Semua Ingin Menguasai Dunia
Bitcoin muncul pada 2009 sebagai sistem moneter terbuka dan tanpa izin, di mana siapa pun dapat bergabung dengan jaringan dan membangun dompet, aplikasi, dan integrasi mereka sendiri. Pengembang, pedagang, dan pengguna diharapkan berkumpul pada protokol keuangan terdesentralisasi baru ini tanpa penjaga gerbang atau pihak ketiga tepercaya. Alih-alih, kini terjadi perebutan untuk stablecoin proprietary, dengan perusahaan incumbent mengejar dominasi Tether dan USDC Circle, yang bersama-sama memegang lebih dari $250 miliar dalam sirkulasi.
Langkah Sony ini selaras dengan dorongan legislatif baru-baru ini di AS seperti GENIUS Act, yang menetapkan aturan lebih jelas untuk penyedia stablecoin dan telah mendorong lebih banyak entri institusional. Daftar korporasi yang terjun ke dalamnya, yang sering mengutamakan kontrol daripada kolaborasi, semakin panjang, termasuk:
- JPMorgan Chase dan Citi menerbitkan berbagai bentuk deposit yang ditokenisasi.
- Stripe membangun blockchain fokus stablecoin mereka sendiri yang kontroversial, dikenal sebagai Tempo.
- World Liberty Financial yang terkait Trump menerbitkan stablecoin USD1 mereka, yang berada di pusat alegasi korupsi terkait pengampunan mantan CEO bursa kripto.
- PayPal meluncurkan stablecoin PYUSD mereka dan meluncurkan jaringan mirip blockchain sendiri bernama PayPal World.
- Visa dan Mastercard bereksperimen dengan penyelesaian stablecoin di infrastruktur tradisional mereka.
- Cloudflare meluncurkan stablecoin mereka untuk agen AI.
- Google Cloud membangun infrastruktur pembayaran untuk agen AI via stablecoin yang ada.
- Klarna mengumumkan diri sebagai perusahaan pertama yang menerbitkan stablecoin di Tempo.
Daftar ini belum menggambarkan keseluruhan, tetapi trennya jelas. Bank, fintech, dan firma teknologi melihat stablecoin dan teknologi terkait sebagai cara untuk meningkatkan kontrol dan keuntungan, bukan sebagai pembuka era baru keuangan terdesentralisasi (DeFi).

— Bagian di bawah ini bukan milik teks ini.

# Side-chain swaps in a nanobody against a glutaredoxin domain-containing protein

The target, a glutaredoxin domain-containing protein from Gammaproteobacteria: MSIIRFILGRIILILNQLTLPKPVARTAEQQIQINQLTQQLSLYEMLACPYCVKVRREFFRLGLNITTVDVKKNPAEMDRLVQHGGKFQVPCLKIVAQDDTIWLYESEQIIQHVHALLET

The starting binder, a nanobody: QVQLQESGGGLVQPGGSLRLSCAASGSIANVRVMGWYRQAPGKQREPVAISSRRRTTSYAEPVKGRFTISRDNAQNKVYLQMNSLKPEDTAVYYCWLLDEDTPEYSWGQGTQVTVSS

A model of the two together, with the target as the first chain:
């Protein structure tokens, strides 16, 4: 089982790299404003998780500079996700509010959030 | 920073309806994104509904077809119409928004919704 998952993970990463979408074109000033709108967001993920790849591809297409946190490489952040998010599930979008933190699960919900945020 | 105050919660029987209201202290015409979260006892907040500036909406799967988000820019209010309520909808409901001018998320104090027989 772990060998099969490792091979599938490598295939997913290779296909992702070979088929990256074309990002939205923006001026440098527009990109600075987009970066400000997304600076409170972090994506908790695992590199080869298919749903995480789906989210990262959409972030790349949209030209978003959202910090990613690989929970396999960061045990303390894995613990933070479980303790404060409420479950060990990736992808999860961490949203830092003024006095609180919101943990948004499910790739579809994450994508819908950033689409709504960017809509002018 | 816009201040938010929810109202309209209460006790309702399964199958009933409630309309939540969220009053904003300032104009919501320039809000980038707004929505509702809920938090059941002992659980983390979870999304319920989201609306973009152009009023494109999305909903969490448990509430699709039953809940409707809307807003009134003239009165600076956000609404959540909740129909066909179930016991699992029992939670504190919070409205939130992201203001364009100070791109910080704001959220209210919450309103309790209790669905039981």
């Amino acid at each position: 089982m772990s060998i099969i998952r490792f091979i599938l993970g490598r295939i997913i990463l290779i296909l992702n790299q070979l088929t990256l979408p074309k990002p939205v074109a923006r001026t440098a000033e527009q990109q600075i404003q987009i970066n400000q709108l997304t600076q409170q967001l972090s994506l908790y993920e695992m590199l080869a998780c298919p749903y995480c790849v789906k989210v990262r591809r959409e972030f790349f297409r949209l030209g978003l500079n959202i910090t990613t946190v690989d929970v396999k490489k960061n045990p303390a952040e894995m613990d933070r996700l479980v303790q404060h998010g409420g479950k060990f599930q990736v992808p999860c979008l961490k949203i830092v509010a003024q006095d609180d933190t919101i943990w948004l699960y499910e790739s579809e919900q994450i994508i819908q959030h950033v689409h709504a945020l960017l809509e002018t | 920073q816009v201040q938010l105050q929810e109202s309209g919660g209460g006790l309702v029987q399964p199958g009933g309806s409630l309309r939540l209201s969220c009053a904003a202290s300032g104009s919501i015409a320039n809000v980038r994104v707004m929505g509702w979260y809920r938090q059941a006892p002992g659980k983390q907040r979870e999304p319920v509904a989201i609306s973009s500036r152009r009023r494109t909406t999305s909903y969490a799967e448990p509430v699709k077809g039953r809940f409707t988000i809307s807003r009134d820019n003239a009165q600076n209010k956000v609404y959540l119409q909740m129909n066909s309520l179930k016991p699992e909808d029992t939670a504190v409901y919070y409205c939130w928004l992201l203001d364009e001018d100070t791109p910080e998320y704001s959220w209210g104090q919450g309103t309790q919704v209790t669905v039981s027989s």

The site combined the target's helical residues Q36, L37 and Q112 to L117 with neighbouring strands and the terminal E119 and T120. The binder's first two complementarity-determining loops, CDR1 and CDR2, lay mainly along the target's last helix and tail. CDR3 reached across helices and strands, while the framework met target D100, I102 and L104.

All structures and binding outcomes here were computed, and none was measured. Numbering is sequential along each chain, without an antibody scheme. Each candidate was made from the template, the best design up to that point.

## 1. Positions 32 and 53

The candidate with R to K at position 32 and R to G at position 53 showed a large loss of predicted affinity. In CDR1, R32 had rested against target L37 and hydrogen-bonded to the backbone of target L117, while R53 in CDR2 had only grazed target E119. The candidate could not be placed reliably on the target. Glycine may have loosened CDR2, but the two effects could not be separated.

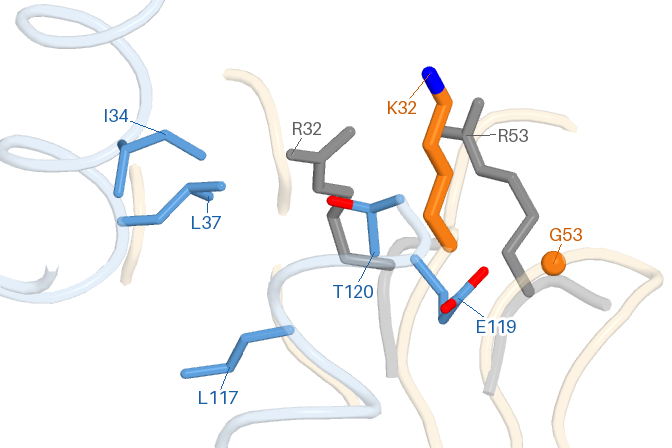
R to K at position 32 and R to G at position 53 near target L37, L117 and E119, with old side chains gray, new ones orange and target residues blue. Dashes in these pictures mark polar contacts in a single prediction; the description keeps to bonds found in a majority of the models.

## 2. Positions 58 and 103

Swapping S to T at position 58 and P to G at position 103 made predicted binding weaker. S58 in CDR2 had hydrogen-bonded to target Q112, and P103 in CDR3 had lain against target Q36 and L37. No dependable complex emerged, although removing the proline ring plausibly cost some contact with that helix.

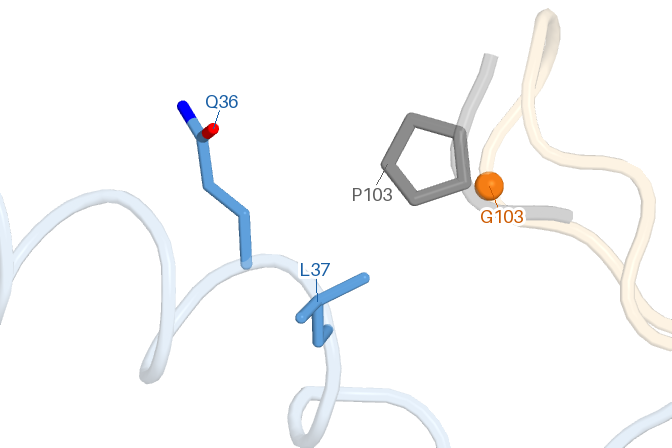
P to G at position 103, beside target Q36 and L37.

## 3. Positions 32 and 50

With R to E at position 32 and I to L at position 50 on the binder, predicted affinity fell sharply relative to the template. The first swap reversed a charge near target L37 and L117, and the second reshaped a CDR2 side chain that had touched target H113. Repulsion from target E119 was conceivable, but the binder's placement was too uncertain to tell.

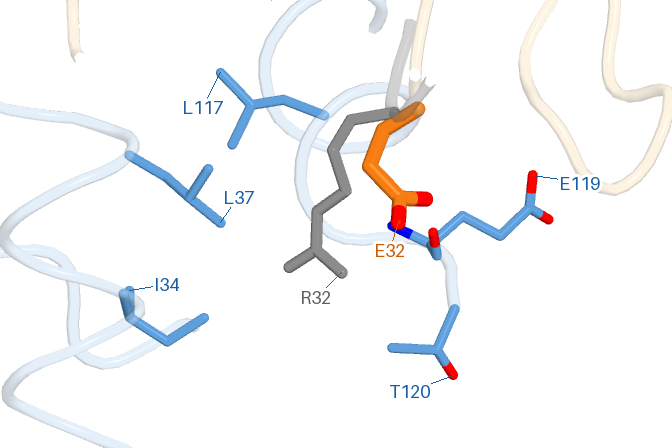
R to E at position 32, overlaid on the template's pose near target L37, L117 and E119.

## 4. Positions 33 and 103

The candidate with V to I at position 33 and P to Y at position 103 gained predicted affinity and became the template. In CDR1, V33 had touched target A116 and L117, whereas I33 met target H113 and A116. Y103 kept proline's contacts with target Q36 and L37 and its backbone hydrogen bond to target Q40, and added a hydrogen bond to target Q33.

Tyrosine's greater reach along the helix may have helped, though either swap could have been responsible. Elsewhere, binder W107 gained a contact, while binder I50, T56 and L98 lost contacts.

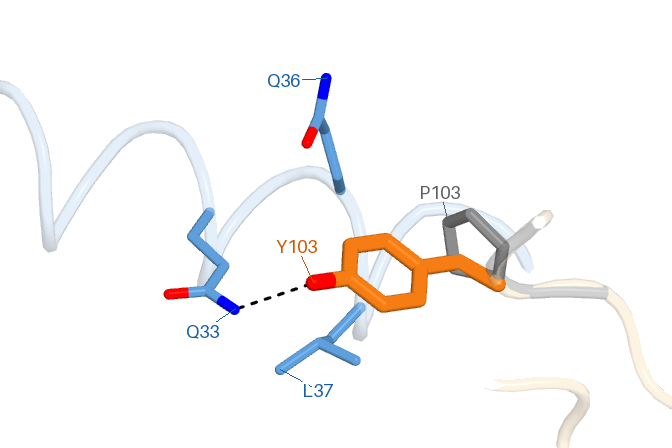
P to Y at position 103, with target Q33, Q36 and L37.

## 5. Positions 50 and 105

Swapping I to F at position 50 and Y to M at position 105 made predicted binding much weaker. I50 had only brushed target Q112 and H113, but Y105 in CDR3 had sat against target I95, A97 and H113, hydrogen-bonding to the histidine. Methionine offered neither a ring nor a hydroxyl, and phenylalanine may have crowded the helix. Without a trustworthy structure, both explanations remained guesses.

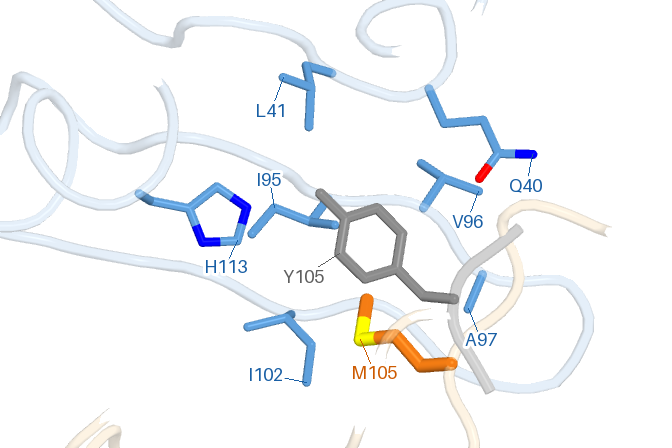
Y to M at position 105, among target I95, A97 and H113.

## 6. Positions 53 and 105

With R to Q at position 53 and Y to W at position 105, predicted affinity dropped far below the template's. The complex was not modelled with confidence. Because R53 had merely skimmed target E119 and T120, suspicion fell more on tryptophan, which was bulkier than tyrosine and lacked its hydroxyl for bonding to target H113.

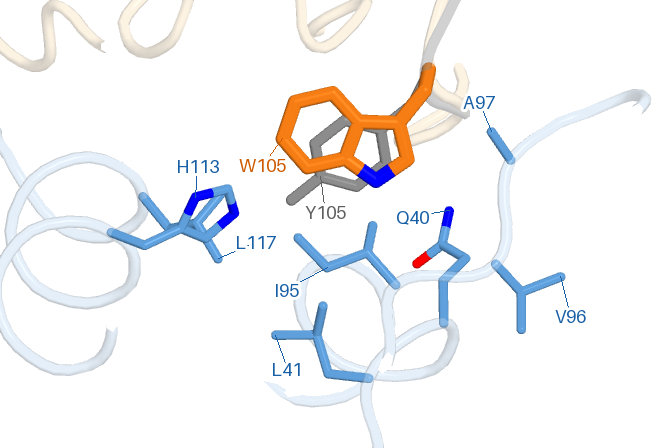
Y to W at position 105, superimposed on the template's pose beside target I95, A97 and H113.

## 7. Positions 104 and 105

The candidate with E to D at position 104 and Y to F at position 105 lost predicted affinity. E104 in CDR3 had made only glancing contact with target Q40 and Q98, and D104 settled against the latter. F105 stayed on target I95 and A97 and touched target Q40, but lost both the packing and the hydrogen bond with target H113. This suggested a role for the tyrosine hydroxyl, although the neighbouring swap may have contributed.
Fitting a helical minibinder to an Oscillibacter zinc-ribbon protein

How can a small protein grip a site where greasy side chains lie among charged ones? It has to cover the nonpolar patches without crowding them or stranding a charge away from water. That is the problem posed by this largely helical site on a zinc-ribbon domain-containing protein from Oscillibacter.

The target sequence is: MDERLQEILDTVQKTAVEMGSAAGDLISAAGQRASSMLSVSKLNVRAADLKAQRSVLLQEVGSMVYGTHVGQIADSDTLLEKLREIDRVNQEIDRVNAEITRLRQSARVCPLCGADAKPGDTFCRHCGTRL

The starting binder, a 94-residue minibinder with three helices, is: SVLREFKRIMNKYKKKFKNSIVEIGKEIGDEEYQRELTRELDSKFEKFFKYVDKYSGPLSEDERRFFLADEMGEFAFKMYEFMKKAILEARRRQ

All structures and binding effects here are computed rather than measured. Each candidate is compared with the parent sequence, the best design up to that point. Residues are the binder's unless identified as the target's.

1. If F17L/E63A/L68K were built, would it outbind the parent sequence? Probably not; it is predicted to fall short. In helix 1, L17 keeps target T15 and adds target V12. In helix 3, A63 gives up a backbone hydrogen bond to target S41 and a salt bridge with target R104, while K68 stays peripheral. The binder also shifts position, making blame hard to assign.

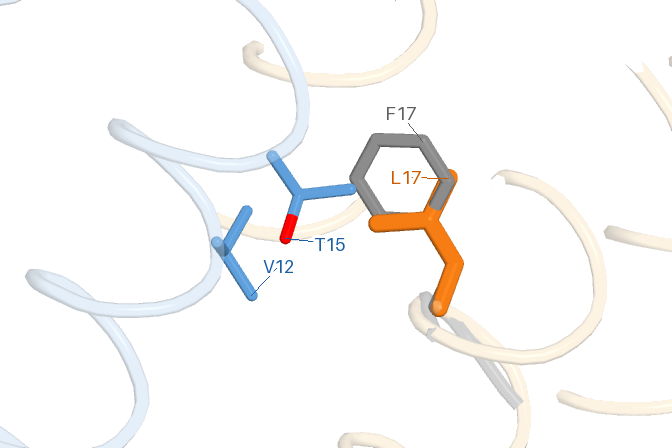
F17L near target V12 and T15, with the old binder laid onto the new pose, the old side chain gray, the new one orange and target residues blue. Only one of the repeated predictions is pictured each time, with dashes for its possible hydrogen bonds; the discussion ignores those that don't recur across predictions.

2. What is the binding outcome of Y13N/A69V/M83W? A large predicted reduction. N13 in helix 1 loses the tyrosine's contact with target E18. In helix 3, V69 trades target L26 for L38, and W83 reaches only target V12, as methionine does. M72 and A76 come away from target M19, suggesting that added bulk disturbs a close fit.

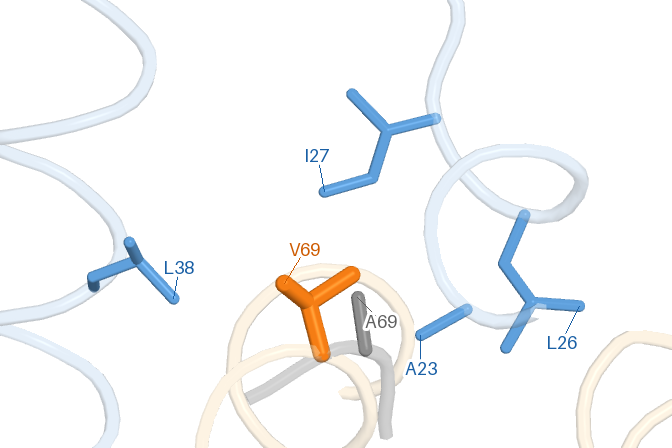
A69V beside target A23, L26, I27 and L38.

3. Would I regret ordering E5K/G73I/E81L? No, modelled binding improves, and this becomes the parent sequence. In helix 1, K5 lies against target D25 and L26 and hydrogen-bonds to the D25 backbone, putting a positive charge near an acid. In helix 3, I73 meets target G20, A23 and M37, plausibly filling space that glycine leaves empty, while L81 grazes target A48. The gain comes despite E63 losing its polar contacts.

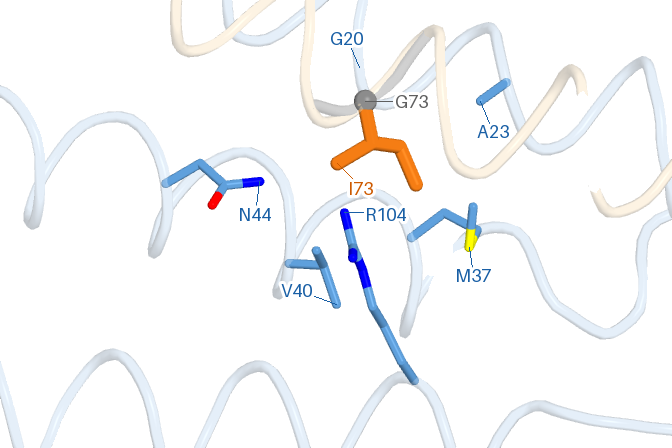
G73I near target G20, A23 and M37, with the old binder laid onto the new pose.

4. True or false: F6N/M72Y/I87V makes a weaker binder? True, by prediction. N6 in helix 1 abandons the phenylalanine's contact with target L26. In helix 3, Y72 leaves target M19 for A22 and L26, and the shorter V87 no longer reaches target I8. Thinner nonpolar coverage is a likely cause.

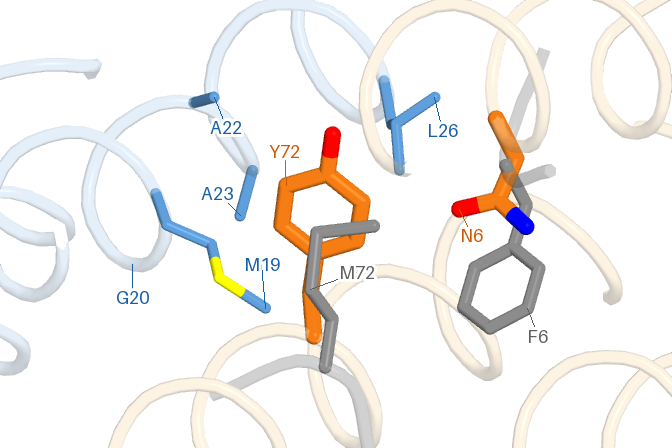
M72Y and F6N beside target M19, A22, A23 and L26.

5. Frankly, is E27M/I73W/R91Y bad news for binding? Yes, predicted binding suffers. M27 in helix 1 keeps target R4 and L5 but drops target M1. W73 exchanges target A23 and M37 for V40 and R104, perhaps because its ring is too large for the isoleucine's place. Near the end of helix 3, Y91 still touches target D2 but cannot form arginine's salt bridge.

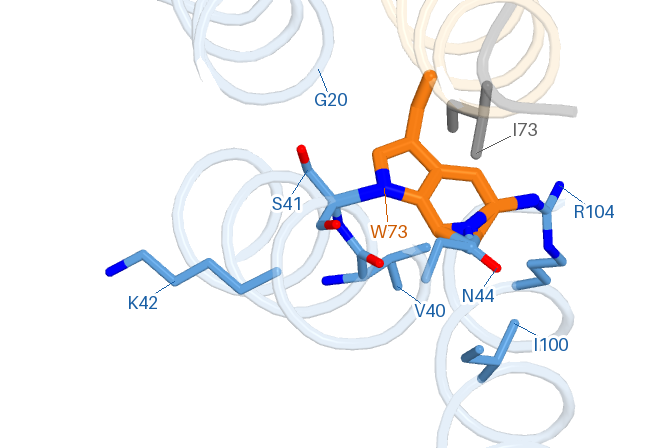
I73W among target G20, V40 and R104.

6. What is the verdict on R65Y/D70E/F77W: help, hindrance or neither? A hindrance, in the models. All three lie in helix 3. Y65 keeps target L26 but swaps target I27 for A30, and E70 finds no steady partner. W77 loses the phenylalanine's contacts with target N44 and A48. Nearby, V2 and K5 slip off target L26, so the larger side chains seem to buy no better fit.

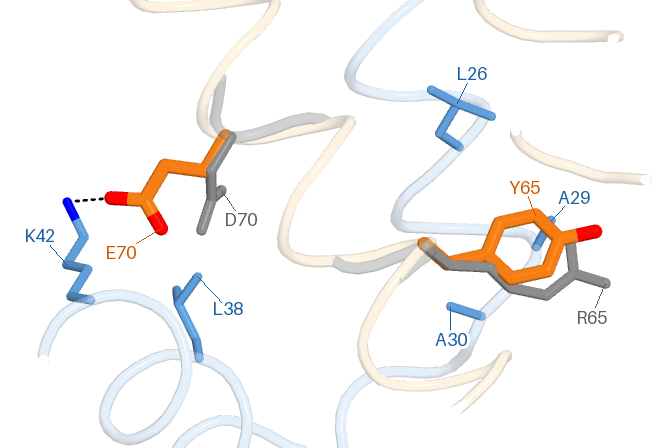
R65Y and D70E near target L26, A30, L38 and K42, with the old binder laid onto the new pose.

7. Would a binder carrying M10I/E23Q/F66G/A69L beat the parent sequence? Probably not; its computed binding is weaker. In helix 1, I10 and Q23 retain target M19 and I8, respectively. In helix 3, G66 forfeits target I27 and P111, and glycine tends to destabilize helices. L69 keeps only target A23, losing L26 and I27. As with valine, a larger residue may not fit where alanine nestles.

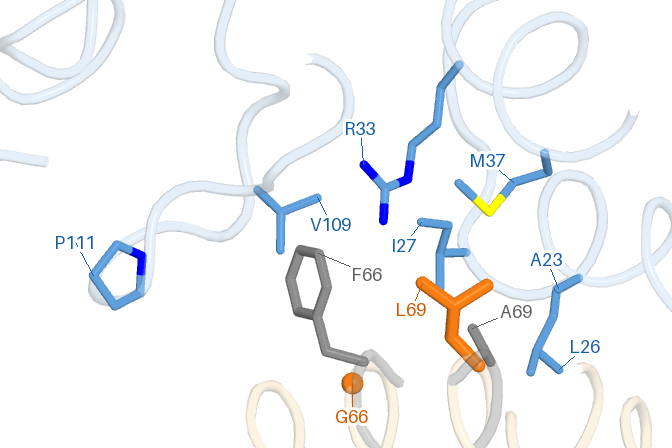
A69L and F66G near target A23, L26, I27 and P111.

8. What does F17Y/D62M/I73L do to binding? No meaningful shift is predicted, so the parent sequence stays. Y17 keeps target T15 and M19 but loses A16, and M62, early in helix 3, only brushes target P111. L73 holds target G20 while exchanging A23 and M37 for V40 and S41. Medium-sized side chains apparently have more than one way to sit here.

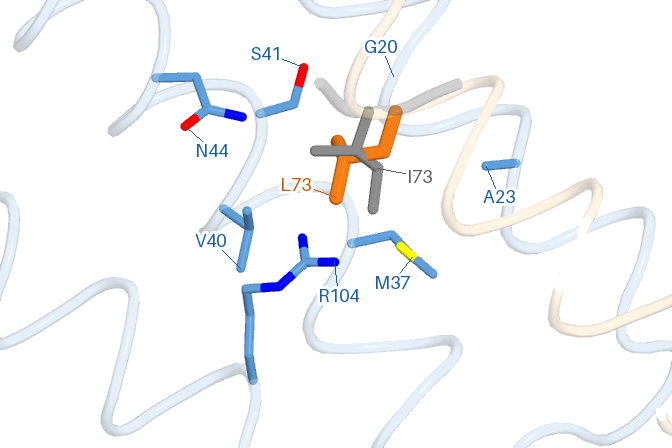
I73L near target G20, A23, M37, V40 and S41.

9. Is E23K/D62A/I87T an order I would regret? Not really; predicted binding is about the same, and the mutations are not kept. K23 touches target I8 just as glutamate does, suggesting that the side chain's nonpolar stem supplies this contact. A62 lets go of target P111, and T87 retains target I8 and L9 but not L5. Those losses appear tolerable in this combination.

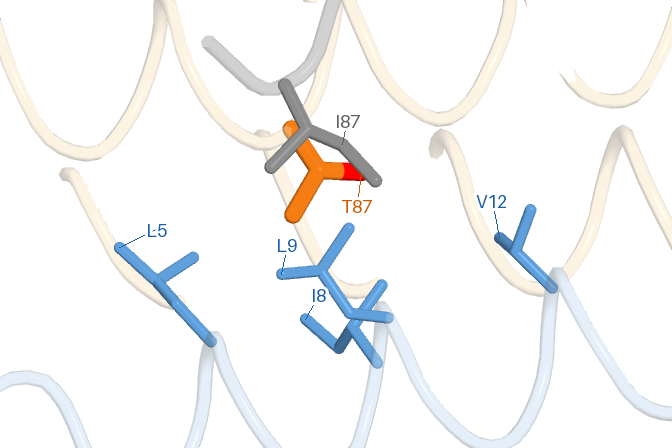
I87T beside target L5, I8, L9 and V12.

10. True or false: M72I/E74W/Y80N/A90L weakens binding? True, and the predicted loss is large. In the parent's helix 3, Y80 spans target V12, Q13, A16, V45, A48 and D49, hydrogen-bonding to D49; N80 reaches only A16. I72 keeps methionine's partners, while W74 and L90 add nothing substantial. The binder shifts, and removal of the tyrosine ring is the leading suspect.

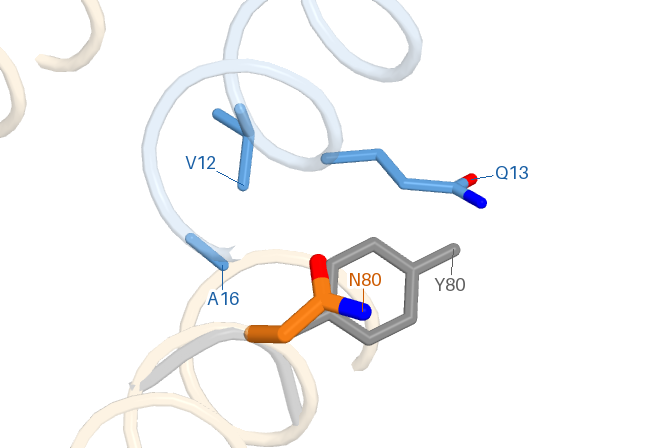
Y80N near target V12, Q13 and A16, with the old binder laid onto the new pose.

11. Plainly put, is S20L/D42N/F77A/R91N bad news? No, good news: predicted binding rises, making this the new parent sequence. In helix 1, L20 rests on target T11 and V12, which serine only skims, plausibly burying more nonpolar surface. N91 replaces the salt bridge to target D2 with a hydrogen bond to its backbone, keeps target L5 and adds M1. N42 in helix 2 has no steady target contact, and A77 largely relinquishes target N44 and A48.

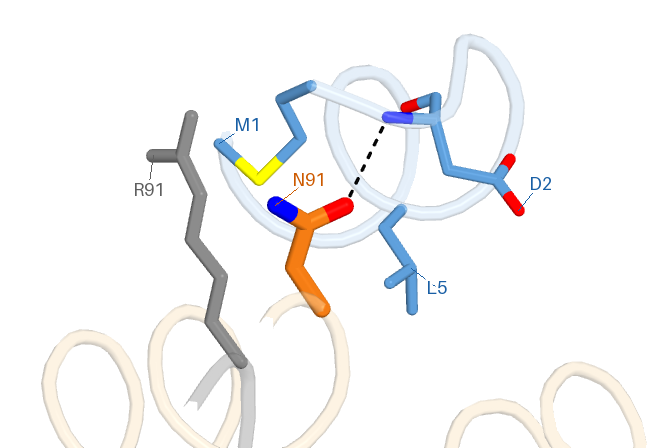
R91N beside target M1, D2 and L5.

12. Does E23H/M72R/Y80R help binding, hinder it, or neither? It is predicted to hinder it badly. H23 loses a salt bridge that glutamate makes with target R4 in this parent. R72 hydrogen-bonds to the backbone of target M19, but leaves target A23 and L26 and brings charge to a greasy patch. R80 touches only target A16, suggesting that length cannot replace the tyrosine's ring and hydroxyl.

Tentu saja, upaya sebelumnya Facebook (kini Meta) juga sesuai dengan pola ini. Pada 2019, mereka meluncurkan Libra (kelau disebut Diem), sebuah stablecoin yang didukung keranjang mata uang dan dimaksudkan untuk menjangkau lintas batas serta miliaran pengguna. Regulator menyergap, mengutip risiko terhadap hegemoni dolar AS dan pencucian uang.
David Marcus, yang memimpin Libra/Diem, menonjol sebagai kontrarian dalam lingkungan saat ini. Setelah meninggalkan Meta, ia ikut mendirikan Lightspark, startup berfokus Bitcoin yang menekankan Lightning Network (dan belakangan Spark) untuk pembayaran terdesentralisasi yang skalabel. Marcus berargumen hanya desain terbuka dan netral Bitcoin yang dapat mewujudkan janji kripto sepenuhnya, karena tanpanya, kita hanya menukar satu set perantara dengan yang lain.
Dan argumen Marcus ada benarnya. Jika setiap entitas membuat silo tokennya sendiri, lanskap keuangan akan terfragmentasi lebih jauh, mengukuhkan lembaga tradisional alih-alih membubarkannya. Bitcoin menawarkan fondasi bersama untuk transfer nilai, tetapi adopsi terhenti ketika daya tarik koin proprietary, baik stablecoin maupun kripto yang mengambang bebas, terbukti terlalu menggiurkan. Sampai hal itu bergeser, desentralisasi tetaplah lebih merupakan istilah pemasaran daripada kenyataan yang berkembang.